AAA The challenge of measuring e-commerce performance

The challenge of measuring e-commerce performance

Michael Ross, co-founder and a director of eCommera, said traditional physical retailers reviewed stock and sales weekly and the key management skills
and information, such as like-forlike sale performance, was well understood.

This is not the case in e-commerce, he added, after carrying out a survey of 100 e-commerce directors in the UK.

Almost two-thirds of respondents said their online sales were growing by 20% or less or had fallen in the past year.

Ross said reporting lines were important in e-commerce growth rates, with those reporting lower rates often having an e-commerce director reporting to the chief marketing or information officers rather than to the chief executive as did those with rapid expansion rates.

But Ross said most important was understanding what droveonline sales; measuring the important data points and acting on them.

More than half of companies measure their website’s profitability only monthly or even less frequently if at all, while few track "missed opportunities" – products not being viewed or that remain unsold after being looked at.

Ross said while it was still too early to know what were really the most important data points to follow, the fundamental requirement in deciding what to trace was whether it drove profit and could then be acted on.

He said the five key performance indicators in e-commerce were:

1. Number of orders placed on the website, and how online browsing affects offline purchases.

2. Profit per order – the trade-off between order volume and the profit made on each item sold.

3. Lost profit per order – the difference between net sales and the number of orders after cancellations, refusals, fraud, returns or lack of availability are taken into consideration.

4. Return on inventory, or where best to hold stock in the supply chain from manufacturer to shipment.

5. Customer satisfaction, such as "delivery on promise" – getting the ordered goods to the customer before, after or as promised.
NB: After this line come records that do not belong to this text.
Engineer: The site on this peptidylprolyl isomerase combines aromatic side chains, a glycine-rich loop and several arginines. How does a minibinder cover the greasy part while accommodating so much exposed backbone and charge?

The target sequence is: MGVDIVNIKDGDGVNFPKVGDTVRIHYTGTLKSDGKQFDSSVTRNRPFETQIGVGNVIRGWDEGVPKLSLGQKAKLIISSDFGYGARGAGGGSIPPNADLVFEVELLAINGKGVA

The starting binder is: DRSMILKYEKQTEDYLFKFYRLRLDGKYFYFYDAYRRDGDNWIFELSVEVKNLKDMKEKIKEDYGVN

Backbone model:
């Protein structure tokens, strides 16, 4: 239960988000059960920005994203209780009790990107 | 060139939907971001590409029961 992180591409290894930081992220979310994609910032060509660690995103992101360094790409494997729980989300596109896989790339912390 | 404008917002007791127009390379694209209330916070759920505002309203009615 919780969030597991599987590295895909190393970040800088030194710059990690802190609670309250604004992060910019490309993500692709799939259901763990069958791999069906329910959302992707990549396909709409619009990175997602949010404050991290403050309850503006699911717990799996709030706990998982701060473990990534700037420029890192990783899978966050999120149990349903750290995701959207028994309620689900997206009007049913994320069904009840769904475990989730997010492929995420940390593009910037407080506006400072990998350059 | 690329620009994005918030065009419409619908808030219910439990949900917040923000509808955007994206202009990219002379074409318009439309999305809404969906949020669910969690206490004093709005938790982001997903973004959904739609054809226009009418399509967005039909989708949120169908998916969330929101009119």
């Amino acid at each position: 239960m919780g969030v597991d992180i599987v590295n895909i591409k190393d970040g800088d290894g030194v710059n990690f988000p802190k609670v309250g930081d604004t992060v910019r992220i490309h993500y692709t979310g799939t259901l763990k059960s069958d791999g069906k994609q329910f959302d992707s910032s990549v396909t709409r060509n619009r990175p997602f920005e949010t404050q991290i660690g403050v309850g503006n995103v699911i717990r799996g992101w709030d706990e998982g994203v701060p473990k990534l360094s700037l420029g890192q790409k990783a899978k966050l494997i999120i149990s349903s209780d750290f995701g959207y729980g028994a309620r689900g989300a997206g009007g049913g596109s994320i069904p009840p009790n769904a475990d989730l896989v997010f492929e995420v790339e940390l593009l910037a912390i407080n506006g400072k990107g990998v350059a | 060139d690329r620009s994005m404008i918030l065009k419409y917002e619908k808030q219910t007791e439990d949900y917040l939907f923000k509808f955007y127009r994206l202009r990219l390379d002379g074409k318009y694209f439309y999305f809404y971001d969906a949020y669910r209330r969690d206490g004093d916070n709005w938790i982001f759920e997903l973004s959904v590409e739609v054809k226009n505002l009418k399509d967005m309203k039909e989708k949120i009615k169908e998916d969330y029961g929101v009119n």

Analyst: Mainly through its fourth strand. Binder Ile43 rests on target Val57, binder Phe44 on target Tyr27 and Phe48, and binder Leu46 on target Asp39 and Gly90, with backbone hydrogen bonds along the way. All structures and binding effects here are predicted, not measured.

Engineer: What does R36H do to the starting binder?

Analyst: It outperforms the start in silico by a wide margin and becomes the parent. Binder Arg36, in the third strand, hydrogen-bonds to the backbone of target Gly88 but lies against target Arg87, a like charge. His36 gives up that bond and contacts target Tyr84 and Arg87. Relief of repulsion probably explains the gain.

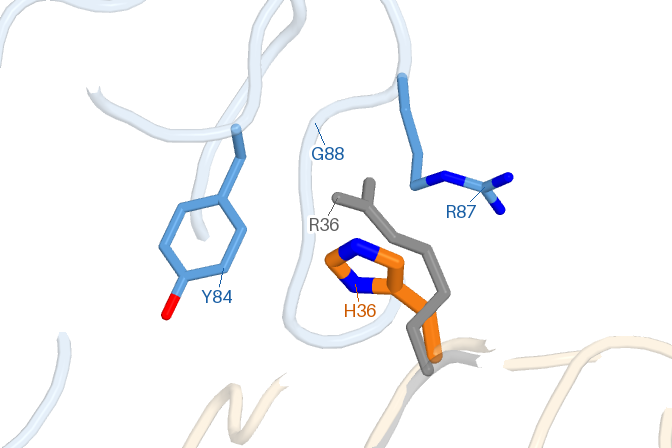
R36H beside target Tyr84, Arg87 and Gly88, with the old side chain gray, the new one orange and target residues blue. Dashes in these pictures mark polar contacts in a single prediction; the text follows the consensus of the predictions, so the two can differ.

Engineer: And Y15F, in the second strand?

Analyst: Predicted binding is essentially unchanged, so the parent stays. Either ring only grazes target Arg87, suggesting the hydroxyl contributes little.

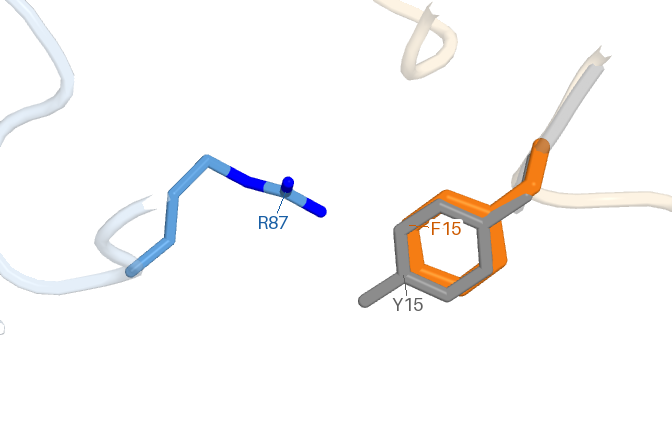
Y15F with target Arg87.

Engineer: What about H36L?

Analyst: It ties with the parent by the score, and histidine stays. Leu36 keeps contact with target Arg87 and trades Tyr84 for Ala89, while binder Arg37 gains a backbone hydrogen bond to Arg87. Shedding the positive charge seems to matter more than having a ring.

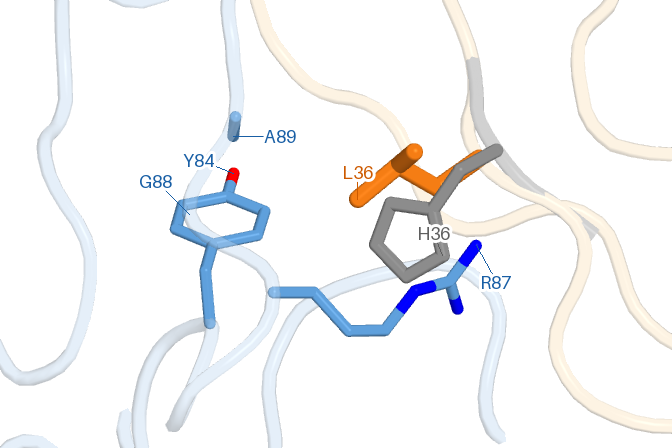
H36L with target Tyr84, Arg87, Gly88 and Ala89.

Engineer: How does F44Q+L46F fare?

Ross said the biggest online sales company, US-listed Amazon, which he called the "grandmaster of e-commerce" focused on customer satisfaction.

In his letter to shareholders in April, Jeff Bezos, chief executive
of Amazon, said: "Focusing our energy on the controllable inputs to our business is the most effective way to maximise financial outputs over time…

"For 2010, we have 452 detailed goals with owners, deliverables and targeted completion dates … 360 of the 452 goals will have a direct impact on customer experience.

The word revenue is used eight times [and] net income, gross profit or margin and operating profit are not used once."
Amazon posts annual sales of $24.5bn (€20bn), or 19.4% of the total by the 500 biggest e-commerce websites.